Identification of cell type clusters by BootCellNet2.
(A) GRN and its unique set of control nodes (critical nodes as red squares, intermittent nodes as red circles) identified by BootCellNet2 are shown. (B) The resulting cell clusters. Annotations for each cluster described in the main text were shown. (C) Heatmap of average expression of genes in the unique set in each cluster obtained by BootCellNet2. Color codes for columns are the same as those in panel B.
Fig 9.
BootCellNet2 gives clustering that comply more with CITE-seq results.

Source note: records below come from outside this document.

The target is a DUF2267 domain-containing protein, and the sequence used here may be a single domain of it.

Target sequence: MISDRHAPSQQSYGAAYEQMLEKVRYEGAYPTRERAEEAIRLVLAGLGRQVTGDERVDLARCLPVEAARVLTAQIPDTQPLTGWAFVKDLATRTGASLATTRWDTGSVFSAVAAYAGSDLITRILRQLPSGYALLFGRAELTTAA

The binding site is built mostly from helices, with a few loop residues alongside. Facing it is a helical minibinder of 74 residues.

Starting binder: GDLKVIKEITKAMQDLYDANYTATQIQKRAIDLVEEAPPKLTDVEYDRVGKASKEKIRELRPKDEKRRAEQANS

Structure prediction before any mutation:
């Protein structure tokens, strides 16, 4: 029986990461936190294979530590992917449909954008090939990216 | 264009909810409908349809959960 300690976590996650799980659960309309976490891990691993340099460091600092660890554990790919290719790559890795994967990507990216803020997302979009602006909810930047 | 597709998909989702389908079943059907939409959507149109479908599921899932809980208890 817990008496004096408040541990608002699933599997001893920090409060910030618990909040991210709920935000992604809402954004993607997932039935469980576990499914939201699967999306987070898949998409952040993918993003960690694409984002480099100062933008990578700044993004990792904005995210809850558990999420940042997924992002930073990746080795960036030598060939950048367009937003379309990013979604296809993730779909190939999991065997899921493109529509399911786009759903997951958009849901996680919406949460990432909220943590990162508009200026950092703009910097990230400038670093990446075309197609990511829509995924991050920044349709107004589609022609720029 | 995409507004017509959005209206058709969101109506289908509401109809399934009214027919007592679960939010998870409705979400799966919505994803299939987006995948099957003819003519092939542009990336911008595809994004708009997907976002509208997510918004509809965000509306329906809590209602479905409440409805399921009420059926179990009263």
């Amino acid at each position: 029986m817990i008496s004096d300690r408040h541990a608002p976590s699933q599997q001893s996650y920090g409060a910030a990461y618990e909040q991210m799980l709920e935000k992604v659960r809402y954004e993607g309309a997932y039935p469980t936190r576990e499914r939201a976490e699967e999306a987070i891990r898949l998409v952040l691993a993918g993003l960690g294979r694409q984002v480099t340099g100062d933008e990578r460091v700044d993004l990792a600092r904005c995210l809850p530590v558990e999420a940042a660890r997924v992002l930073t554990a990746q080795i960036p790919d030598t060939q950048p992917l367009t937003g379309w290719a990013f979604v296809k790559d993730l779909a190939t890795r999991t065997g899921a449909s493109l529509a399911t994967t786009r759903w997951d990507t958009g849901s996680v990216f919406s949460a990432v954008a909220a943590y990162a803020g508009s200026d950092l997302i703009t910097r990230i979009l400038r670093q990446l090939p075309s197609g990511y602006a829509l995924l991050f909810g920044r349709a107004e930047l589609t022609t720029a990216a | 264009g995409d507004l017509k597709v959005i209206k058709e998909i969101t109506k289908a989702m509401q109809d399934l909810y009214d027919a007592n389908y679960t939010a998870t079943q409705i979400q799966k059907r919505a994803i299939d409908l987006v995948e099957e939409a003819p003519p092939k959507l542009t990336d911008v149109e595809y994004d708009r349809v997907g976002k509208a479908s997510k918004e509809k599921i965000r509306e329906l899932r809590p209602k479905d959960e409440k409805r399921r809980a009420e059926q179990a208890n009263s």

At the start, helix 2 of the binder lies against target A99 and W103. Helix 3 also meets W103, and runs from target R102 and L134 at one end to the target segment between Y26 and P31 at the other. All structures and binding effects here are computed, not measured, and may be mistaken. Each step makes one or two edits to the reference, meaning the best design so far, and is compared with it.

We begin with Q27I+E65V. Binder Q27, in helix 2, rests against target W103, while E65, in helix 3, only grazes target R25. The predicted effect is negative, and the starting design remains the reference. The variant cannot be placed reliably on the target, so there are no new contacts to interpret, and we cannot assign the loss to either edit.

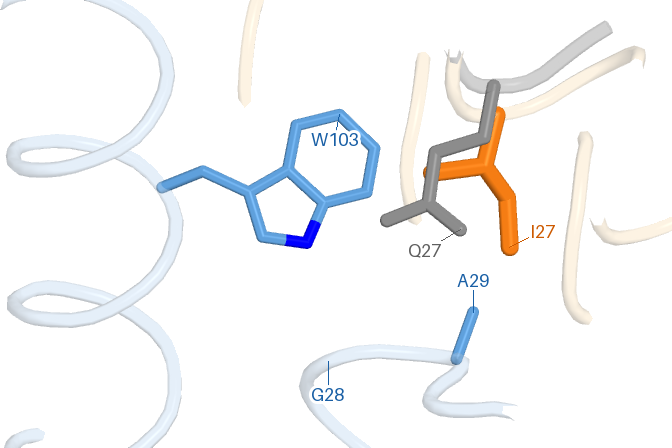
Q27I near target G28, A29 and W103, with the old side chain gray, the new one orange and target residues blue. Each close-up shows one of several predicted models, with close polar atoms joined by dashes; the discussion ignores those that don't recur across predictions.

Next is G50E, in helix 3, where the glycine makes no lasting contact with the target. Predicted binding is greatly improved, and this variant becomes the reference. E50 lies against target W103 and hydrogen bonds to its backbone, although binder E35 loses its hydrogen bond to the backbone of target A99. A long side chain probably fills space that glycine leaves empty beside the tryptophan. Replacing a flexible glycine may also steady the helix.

(A) The cell clusters obtained by BootCellNet2. Annotations for each cluster according to GO terms, marker genes, and antibody-derived tags were shown. (B) Heatmap of average expression of antibody-derived tags in each cluster obtained by BootCellNet2. Color codes for columns are the same as those in panel A. (C) Heatmap of average expression of the genes in the unique control set in each cluster obtained by BootCellNet2. Color codes for columns are the same as those in panel A. (D) The cell clusters obtained by the Louvain algorithm with a resolution of 0.7. Annotations for each cluster according to GO terms, marker genes, and antibody-derived tags were shown. (E) Heatmap of average expression of antibody-derived tags in each cluster obtained by the Louvain algorithm. Color codes for columns are the same as those in panel D.
Fig 10.
Identification of cell types in bronchoalveolar lavage fluid scRNA-seq data by BootCellNet2.
(A) GRN and its MDS (red squares) identified by BootCellNet. (B) The resulting cell clusters. (C) Heatmap of average expression of MDS genes in each cluster obtained by BootCellNet. Color codes for columns are the same as those in panel B. (D) Distribution of cells from each class of patients in each cluster. Statistical significances of enrichment of cells from each origin were calculated by Fisher’s exact test with Bonferroni correction. Asterisks were shown when p<5x10^-4.